How To Retire In 10 Years (Starting With $0)
What's up, Graham? It's guys here. So, this is a really interesting topic: how to retire in 10 years starting with zero dollars. This is something where, at the core, the concept is incredibly simple. In fact, it's so basic that I could probably summarize everything that you need to know about achieving financial independence in the next 15 minutes. Don't believe me? Well, just watch the video to see for yourself.
But as easy as that could be, you also have to ask yourself: if it's so simple, then why isn't everyone doing it? And why is it nearly impossible for 99.99% of the population? Well, that, unfortunately, is what we're going to be discussing because the reality is most people have no idea where to start, and they don't have the resources available to them to stick with it long enough to actually make it work.
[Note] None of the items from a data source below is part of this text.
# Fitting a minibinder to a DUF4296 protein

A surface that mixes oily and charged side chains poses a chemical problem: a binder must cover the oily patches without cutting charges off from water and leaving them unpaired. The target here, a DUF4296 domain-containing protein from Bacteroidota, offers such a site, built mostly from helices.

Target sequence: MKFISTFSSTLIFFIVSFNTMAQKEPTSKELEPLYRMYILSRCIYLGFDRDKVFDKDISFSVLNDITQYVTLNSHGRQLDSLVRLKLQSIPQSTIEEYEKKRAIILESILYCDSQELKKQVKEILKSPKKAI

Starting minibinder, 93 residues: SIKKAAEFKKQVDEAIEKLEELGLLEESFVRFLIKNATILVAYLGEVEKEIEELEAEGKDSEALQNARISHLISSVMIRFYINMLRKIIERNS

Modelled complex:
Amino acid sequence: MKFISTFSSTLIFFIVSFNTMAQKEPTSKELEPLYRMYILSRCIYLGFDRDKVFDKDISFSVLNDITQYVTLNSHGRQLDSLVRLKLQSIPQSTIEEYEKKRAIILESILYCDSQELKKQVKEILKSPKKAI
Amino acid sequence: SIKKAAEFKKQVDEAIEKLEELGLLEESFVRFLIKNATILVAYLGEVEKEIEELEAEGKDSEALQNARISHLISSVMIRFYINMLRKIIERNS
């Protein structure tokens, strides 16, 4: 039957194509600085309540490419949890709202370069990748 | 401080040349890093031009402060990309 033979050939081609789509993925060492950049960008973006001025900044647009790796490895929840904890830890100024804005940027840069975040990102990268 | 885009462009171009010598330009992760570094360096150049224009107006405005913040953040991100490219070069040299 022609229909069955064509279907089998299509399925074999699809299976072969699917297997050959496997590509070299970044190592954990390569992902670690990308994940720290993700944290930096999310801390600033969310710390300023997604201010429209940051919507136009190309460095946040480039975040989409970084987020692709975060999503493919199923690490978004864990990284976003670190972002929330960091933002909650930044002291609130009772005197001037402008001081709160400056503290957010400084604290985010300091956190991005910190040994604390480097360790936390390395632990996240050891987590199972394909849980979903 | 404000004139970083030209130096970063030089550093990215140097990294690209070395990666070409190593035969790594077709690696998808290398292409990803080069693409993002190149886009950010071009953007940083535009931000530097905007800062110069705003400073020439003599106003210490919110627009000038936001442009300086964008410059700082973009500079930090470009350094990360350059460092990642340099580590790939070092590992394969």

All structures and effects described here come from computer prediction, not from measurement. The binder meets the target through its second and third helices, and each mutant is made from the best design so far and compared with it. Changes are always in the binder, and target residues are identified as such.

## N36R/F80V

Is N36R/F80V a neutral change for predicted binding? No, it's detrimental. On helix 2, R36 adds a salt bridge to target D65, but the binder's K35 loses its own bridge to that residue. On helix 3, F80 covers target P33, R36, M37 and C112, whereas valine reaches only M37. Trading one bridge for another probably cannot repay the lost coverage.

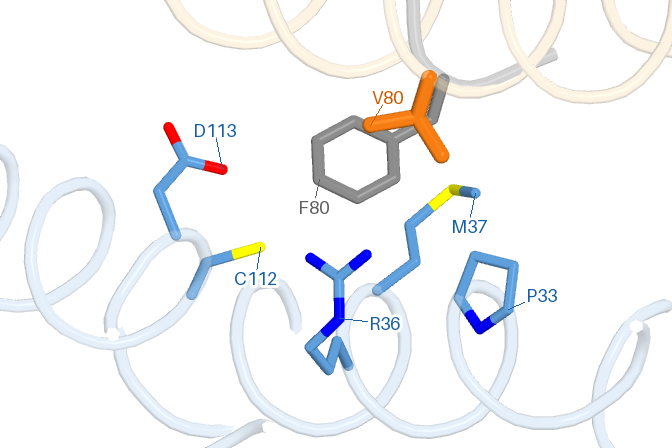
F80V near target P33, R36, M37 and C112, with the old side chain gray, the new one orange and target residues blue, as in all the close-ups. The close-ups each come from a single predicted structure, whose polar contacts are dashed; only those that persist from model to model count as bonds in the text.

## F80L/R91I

So, let's break through the notion that retirement is something that's only available in your 60s and 70s, go over the exact blueprint that's given me complete financial independence in my 20s, and how you could replicate a similar strategy even if you're starting over today with zero dollars.
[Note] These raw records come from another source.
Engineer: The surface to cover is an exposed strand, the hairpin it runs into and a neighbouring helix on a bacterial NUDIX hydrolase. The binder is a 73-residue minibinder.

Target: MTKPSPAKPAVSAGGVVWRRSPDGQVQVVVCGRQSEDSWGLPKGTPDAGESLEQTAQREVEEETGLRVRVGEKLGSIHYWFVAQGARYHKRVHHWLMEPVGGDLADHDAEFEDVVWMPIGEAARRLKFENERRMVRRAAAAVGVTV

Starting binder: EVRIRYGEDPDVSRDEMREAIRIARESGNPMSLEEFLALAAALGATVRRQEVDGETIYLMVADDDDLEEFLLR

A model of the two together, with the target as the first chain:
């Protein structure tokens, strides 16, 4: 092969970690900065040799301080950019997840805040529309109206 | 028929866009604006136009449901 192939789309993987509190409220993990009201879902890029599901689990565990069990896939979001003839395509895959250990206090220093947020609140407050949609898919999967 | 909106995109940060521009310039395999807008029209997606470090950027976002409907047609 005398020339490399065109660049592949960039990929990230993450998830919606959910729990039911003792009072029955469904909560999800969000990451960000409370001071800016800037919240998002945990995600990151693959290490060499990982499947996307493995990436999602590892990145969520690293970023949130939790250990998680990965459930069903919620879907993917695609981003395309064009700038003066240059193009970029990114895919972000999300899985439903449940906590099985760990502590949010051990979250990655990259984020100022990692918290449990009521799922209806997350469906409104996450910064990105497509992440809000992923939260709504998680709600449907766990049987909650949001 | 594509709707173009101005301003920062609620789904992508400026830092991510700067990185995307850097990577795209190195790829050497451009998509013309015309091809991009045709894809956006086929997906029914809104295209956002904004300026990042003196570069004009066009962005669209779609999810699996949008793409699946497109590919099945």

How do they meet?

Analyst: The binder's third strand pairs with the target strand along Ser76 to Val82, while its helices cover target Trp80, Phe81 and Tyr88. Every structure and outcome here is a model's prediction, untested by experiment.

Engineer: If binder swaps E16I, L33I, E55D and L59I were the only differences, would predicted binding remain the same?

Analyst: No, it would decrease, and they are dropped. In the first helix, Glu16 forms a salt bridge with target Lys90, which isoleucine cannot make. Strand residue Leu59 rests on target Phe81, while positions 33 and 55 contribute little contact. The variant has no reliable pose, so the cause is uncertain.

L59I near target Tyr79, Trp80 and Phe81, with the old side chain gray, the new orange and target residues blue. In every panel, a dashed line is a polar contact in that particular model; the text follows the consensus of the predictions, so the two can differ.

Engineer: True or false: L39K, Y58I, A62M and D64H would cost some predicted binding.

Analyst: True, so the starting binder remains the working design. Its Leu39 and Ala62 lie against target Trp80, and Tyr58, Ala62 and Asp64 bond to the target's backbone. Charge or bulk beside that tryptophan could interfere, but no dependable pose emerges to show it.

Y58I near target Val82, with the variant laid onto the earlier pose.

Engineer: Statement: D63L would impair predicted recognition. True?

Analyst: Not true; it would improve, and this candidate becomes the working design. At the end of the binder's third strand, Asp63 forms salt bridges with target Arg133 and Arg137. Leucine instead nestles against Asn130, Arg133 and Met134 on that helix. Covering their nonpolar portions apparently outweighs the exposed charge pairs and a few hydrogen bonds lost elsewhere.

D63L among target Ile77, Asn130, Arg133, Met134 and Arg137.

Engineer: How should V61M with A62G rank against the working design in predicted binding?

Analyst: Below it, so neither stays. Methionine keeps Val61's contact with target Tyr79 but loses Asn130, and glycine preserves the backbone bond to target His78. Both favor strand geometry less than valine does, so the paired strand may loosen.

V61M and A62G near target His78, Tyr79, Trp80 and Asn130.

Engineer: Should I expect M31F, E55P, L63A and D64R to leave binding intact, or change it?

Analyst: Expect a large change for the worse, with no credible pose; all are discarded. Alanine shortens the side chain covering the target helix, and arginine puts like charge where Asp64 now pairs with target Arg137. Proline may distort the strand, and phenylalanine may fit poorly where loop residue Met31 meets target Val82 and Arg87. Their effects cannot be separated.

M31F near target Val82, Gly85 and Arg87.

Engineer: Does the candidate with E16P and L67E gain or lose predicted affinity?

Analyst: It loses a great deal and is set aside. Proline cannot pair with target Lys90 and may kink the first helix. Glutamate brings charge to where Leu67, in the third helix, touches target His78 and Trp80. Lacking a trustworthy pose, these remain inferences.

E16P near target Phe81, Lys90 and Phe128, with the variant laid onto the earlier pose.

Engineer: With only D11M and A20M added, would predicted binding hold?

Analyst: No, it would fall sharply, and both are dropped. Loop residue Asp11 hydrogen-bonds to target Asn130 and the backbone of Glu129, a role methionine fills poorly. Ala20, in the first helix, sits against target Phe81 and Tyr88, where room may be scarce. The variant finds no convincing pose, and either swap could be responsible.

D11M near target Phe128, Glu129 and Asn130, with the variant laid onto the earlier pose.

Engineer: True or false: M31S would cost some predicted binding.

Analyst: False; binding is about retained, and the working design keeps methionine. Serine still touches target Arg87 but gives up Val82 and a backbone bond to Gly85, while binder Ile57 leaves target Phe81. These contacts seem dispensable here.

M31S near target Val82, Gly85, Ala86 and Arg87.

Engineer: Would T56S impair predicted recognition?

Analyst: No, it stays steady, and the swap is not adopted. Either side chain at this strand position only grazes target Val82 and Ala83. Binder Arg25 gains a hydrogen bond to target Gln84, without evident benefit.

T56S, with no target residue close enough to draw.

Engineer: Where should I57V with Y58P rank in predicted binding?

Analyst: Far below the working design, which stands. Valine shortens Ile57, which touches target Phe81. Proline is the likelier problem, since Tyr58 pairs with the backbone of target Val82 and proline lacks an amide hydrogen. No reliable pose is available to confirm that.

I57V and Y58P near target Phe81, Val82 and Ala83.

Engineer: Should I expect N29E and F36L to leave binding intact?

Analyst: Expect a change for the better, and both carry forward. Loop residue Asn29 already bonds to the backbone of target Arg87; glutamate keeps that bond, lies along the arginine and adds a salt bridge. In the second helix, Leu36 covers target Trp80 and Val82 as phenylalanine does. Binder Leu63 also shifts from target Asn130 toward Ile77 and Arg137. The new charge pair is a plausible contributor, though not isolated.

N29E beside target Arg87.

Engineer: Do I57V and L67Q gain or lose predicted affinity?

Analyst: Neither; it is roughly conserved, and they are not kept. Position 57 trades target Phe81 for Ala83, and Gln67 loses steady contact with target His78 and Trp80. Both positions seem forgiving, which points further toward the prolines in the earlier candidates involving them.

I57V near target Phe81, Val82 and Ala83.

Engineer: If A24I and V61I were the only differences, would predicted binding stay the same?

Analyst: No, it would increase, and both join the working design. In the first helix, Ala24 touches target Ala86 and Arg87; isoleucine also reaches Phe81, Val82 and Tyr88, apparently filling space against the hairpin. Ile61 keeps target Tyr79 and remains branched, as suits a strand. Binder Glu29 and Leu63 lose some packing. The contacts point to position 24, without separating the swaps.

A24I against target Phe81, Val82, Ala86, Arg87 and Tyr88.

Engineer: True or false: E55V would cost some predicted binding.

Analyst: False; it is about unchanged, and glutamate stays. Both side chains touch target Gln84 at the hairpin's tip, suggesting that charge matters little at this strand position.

Step number one is to smash the like button for the YouTube algorithm. Okay, it's not going to help you retire, but if you appreciate the information, it does help out the channel tremendously, so thank you guys so much. Now, with that said, let's begin.
All right, number one: when it comes to increasing your net worth and being able to retire, contrary to popular belief, it makes no difference how much money you make. Of course, you might be thinking, "But Graham, you're an idiot! Of course money matters because if I made 10 million dollars right now, I'd be able to retire!"
But what most people don't realize is that when it comes to financial independence, it only matters how much of that income you get to save. At the end of the day, I can't tell you how many people I've seen making $250,000 a year living paycheck to paycheck with nothing to show for it because they spent it all on an expensive beachfront rental, a leased Ferrari, and a twenty-thousand-dollar vacation so that they could show off on Instagram.
On the other hand, I've also seen people making $80,000 a year who are able to save half of their income after taxes to the point where, over time, they're worth more than the other person making $750,000 a year. If you want to know the secret about how I was able to get to the point of being able to retire in my 20s, it was because I lived like I was broke.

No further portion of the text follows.